- [Materials provided]:
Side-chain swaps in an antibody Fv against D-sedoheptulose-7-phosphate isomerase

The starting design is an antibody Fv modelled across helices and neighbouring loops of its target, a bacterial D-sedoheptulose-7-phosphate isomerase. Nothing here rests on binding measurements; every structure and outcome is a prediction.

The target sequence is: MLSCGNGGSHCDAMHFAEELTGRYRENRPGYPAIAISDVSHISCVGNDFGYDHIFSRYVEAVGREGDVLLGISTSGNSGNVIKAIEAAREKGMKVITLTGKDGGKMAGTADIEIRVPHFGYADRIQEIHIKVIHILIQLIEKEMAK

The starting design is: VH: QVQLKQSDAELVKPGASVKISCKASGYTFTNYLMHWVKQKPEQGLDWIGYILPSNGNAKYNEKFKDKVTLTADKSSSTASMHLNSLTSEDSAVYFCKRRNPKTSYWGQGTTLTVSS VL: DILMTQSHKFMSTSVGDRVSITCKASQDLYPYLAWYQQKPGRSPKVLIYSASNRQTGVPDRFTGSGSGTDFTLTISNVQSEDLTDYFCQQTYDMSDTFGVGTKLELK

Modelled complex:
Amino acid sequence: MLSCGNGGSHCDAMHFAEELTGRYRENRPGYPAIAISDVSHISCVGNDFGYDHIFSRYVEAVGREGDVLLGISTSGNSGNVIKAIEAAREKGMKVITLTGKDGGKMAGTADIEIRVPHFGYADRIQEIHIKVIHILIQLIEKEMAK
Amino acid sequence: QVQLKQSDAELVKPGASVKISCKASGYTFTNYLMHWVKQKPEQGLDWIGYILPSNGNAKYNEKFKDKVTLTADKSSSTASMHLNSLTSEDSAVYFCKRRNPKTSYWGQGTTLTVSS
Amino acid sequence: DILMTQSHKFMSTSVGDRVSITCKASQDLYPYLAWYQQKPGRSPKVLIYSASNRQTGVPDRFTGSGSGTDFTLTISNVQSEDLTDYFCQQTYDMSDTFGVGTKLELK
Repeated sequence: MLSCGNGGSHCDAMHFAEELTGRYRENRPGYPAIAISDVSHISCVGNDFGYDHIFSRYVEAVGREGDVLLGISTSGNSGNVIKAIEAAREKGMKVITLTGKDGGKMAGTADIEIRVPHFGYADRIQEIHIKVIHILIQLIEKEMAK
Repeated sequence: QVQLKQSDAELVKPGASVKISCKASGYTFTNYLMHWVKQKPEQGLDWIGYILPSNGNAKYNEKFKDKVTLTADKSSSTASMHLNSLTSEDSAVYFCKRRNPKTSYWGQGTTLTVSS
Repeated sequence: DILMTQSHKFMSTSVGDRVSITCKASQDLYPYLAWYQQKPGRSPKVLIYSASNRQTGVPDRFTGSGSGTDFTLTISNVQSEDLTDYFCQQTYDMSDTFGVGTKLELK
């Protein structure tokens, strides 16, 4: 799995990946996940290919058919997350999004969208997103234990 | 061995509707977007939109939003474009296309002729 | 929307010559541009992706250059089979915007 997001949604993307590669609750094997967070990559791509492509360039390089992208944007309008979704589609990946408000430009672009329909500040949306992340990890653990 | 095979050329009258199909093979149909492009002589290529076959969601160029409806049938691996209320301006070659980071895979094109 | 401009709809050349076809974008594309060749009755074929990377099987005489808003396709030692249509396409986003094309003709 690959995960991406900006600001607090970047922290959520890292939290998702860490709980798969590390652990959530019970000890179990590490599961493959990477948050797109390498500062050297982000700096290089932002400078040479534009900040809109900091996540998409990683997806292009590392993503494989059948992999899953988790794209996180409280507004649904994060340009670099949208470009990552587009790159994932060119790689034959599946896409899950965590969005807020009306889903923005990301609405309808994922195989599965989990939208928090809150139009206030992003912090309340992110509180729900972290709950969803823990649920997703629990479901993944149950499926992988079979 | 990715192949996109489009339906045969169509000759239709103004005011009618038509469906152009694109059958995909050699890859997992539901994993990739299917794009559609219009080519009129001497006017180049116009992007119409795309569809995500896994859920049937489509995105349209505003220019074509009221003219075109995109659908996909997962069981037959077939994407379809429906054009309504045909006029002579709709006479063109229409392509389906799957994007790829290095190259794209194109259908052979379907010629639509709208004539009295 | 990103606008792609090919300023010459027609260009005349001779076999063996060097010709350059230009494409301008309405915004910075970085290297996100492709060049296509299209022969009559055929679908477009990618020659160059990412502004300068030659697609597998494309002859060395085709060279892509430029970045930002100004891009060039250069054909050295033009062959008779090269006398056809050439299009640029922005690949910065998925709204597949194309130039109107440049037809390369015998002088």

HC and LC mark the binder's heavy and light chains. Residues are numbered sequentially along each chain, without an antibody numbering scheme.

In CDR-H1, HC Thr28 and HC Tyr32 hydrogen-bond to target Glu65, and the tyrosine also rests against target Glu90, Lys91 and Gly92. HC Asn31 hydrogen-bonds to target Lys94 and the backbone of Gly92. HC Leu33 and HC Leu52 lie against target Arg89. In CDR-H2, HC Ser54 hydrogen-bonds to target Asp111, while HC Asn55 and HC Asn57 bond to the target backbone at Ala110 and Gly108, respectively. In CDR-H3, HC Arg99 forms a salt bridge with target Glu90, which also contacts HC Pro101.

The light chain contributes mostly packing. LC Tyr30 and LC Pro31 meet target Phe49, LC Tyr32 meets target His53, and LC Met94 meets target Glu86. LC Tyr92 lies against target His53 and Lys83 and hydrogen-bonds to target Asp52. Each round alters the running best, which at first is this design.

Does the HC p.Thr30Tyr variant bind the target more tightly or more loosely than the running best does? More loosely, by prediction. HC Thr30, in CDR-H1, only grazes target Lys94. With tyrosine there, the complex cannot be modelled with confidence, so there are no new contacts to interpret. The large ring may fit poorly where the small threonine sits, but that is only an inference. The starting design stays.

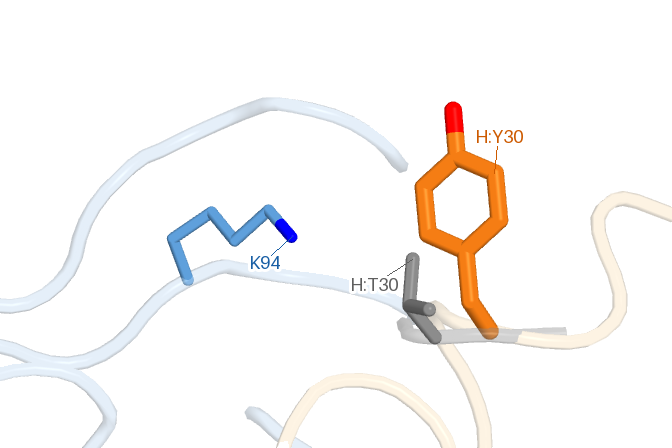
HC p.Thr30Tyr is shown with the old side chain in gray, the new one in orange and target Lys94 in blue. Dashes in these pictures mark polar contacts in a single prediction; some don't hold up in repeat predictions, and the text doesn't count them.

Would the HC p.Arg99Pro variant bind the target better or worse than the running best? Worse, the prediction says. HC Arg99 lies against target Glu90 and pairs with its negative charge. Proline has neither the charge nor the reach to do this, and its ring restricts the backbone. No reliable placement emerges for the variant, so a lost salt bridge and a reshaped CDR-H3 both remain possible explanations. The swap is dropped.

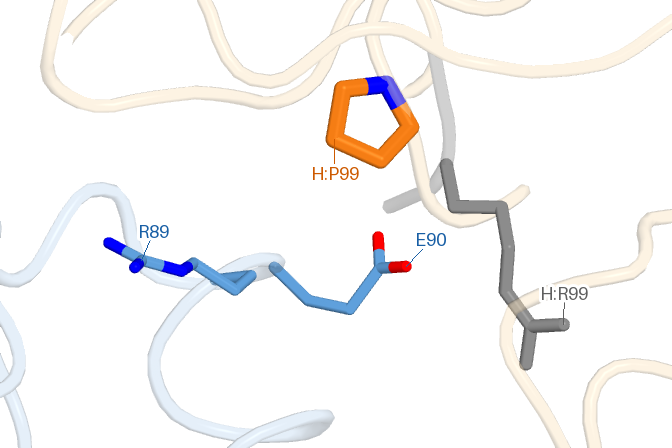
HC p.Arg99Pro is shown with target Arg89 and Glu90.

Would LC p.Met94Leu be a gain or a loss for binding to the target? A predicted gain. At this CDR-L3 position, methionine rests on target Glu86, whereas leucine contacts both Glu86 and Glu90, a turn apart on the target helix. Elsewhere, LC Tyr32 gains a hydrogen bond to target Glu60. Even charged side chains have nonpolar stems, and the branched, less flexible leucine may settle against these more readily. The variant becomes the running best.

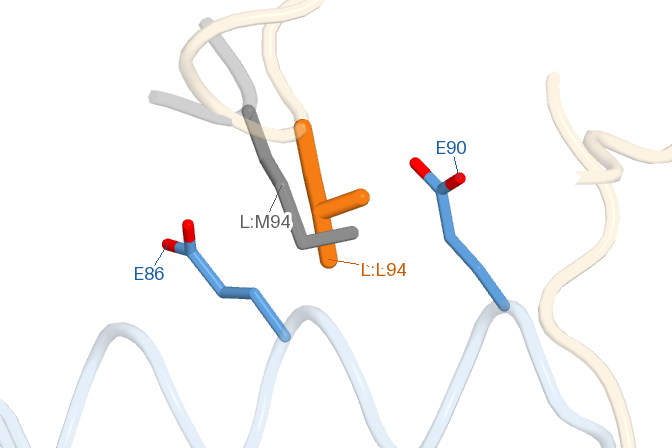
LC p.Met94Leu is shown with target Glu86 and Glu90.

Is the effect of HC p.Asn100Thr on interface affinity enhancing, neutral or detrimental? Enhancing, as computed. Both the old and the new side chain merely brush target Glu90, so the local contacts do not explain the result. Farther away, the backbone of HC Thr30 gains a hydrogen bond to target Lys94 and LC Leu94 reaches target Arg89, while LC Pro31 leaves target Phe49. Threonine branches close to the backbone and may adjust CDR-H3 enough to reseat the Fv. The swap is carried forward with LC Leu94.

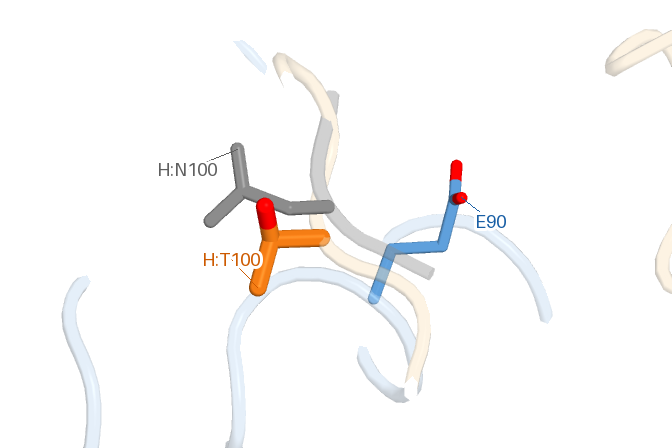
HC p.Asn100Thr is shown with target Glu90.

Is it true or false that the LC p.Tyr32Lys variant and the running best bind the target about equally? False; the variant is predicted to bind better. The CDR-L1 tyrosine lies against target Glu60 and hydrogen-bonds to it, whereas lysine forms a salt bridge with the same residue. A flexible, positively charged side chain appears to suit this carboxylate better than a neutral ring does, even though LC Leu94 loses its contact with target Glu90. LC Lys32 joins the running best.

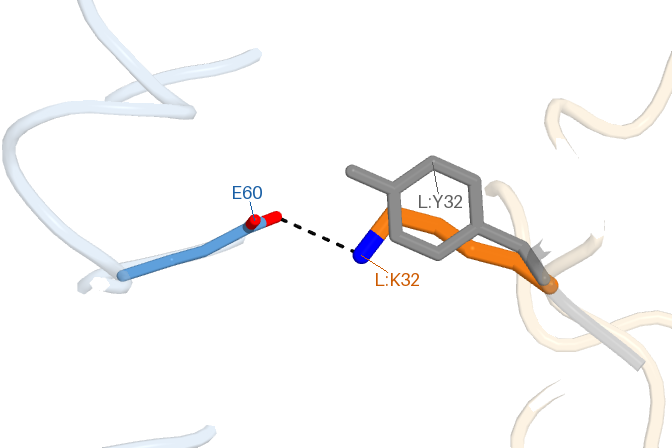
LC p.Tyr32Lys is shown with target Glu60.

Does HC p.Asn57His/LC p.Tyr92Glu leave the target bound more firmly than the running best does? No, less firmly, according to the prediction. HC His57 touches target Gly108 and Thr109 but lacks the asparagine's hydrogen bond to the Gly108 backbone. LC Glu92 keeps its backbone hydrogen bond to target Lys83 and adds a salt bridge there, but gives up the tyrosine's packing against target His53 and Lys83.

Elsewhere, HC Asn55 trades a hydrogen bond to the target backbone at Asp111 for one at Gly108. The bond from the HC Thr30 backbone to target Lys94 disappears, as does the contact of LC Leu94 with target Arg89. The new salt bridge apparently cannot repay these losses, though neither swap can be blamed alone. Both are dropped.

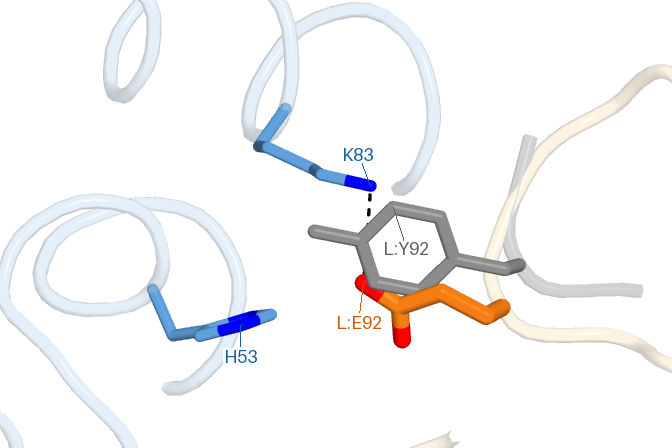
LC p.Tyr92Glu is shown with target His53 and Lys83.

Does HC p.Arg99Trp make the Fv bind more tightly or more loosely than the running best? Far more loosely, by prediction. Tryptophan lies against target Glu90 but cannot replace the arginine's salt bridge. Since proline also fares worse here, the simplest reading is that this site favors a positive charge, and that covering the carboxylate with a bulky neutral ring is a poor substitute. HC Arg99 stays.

- [Work request]: State how many lines above contain the string "mark", with no other words.

- [Solution below]: 2